The original HomePod was a feat of audio engineering that Apple spent over five years developing. In order to accomplish its development, the team at Apple built out a full development center near its headquarters in Cupertino, with a world-class development environment with a dozen anechoic chambers, including one of the bigger anechoic chambers outside of academic use in the US. I visited the center before its release, noting that Apple took it the extra mile to get the incredibly complex series of tweeters and woofer that built its soundspace:
But slathered on top of that is a bunch of typically Apple extra-mile jelly. Apple says that its largest test chamber is one of the biggest in the US, on a pad, suspended from the outside world with nothing to pollute its tests of audio purity. Beyond testing for the acoustic qualities of the speaker, these chambers allowed Apple to burrow down to account for and mitigate the issues that typically arise from having a high excursion subwoofer in such a small cabinet. Going even further, there are smaller chambers that allow them to isolate the hum from electronic components (there is a computer on board after all) and make attempts to insulate and control that noise so it doesn’t show up in the final output.
I found it to be one of the best speakers ever made for the home when I reviewed it in 2018. From the booming base and well-shaped nature of the tweeter assembly inside; the cloth cover that was specially shaped to avoid interfering with sound quality in any way; the way that it sensed the way that audio was being shaped by walls and other obstructions and adjusted its output to compensate. It was the definition of ‘no effort spared’ in the speaker department.

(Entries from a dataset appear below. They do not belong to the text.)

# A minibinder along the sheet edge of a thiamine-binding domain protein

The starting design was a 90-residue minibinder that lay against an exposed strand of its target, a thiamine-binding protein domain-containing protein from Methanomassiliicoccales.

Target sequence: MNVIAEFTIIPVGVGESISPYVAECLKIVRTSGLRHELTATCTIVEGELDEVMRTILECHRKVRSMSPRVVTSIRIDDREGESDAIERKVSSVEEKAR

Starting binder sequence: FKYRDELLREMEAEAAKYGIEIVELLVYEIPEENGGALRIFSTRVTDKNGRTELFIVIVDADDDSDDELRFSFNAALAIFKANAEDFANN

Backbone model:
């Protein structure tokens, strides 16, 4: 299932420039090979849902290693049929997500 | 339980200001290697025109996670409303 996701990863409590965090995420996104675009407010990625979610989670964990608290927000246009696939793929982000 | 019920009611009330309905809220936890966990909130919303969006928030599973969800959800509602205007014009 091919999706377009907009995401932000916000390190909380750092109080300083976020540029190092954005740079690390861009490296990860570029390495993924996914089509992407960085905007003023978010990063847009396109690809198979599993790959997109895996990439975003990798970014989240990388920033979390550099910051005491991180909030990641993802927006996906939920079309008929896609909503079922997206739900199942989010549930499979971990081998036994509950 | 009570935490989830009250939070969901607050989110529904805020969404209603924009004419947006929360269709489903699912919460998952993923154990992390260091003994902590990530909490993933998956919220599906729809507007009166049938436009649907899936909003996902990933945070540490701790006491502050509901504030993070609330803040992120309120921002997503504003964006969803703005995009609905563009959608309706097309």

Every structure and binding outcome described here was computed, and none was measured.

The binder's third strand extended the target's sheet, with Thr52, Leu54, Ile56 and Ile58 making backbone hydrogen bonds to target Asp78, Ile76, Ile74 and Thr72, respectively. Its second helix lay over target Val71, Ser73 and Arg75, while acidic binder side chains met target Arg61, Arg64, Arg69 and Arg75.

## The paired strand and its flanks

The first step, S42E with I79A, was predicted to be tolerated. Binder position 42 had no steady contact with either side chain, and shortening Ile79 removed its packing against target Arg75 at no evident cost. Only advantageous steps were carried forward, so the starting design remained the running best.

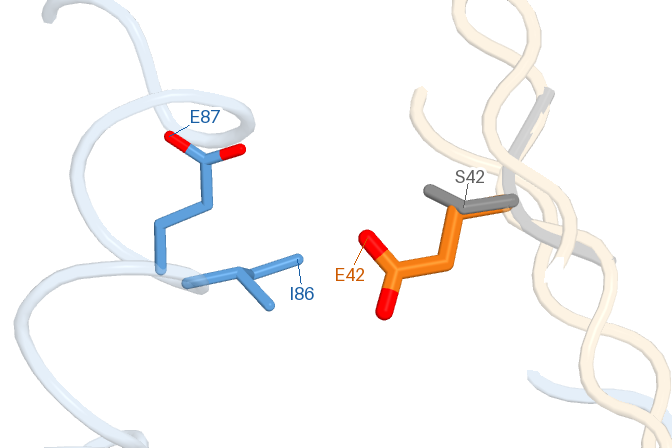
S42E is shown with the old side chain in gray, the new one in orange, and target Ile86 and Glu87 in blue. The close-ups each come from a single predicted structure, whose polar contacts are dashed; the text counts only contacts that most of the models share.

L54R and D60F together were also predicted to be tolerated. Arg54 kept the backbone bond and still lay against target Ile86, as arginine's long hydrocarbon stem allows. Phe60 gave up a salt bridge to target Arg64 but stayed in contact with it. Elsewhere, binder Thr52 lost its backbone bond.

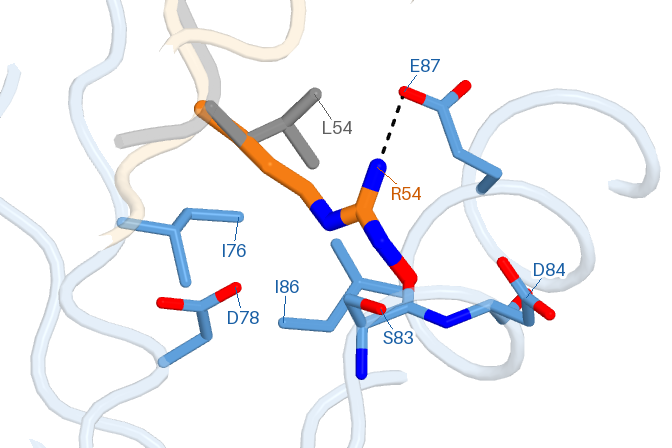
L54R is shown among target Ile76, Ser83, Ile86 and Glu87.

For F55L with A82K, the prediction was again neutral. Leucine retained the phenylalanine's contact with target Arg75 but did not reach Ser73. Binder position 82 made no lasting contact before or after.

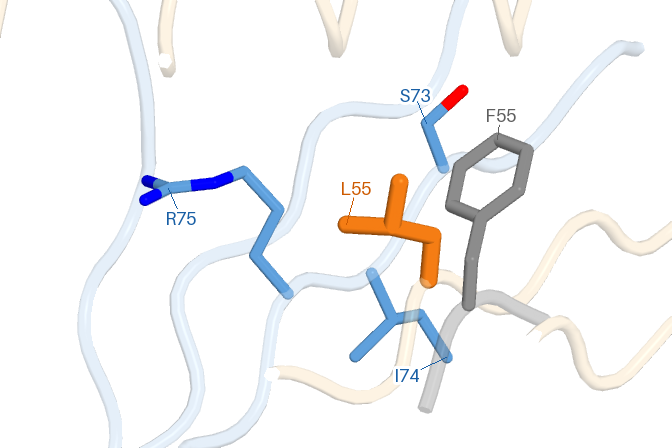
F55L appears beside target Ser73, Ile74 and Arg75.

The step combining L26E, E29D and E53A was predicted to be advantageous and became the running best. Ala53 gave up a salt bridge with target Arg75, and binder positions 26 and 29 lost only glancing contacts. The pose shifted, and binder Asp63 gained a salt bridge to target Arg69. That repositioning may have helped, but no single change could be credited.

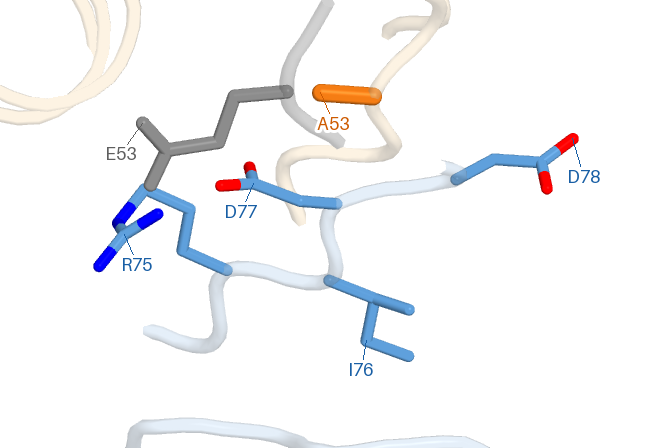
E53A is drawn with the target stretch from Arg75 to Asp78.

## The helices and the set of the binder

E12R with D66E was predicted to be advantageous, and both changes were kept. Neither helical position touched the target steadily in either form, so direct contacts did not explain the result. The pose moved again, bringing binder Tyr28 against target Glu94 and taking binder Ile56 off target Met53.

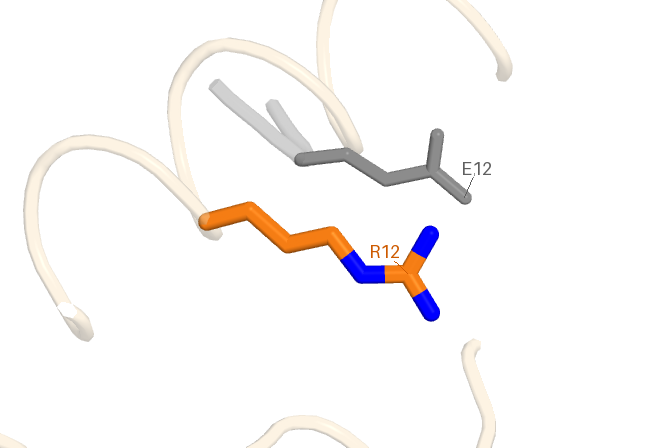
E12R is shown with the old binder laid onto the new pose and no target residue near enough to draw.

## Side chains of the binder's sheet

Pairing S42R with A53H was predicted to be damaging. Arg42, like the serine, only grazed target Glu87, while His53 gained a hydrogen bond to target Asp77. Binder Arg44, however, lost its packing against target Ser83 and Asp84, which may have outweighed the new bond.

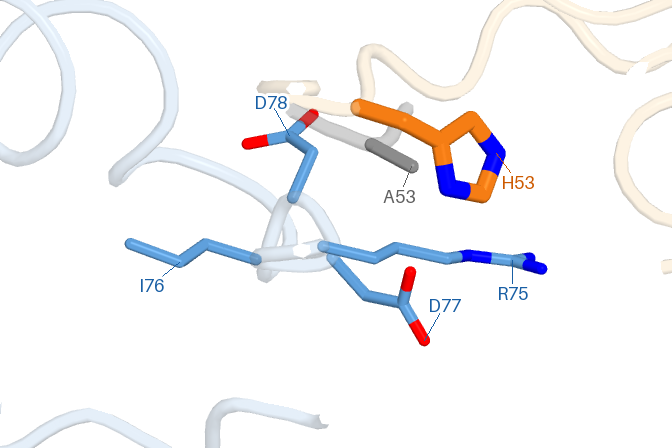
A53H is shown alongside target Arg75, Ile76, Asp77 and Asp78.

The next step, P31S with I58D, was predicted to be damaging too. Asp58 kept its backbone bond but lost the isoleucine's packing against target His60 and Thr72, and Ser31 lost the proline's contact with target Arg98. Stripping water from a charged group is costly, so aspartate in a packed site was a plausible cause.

The major gripe for the speaker at the time was the $349 price, which was at the top end of the home speaker market, especially those with embedded home assistants. A price drop to $299 mitigated that somewhat, but still put it at the top of the pricing umbrella for the class. Apple’s HomePod mini, launched last year, has been well received. Our Brian Heater said that it had ‘remarkably big sound’ for the $99 price.
Apple gave TechCrunch a statement about the discontinuation:
HomePod mini has been a hit since its debut last fall, offering customers amazing sound, an intelligent assistant, and smart home control all for just $99. We are focusing our efforts on HomePod mini. We are discontinuing the original HomePod, it will continue to be available while supplies last through the Apple Online Store, Apple Retail Stores, and Apple Authorized Resellers. Apple will provide HomePod customers with software updates and service and support through Apple Care.
Existing HomePods will continue to be sold but Apple’s website is already out of Space Gray. It will continue to provide support for existing HomePods. Apple seems to be betting on the mini going forward, which could point to their desire to fill every room with ‘good enough’ sound rather than to focus on the living room with ‘truly unbelievable’ sound. The HomePod itself never quite got to the level where it could act as a full home theater replacement, though paired in their multi-speaker configurations.
The HomePod research and production efforts will live on in some ways through Apple’s advanced audio rendering systems that led to things like Spatial Audio in AirPods. I quite enjoy the ones in my home and have yet to add any minis to the mix. Maybe a last minute hunt is in order.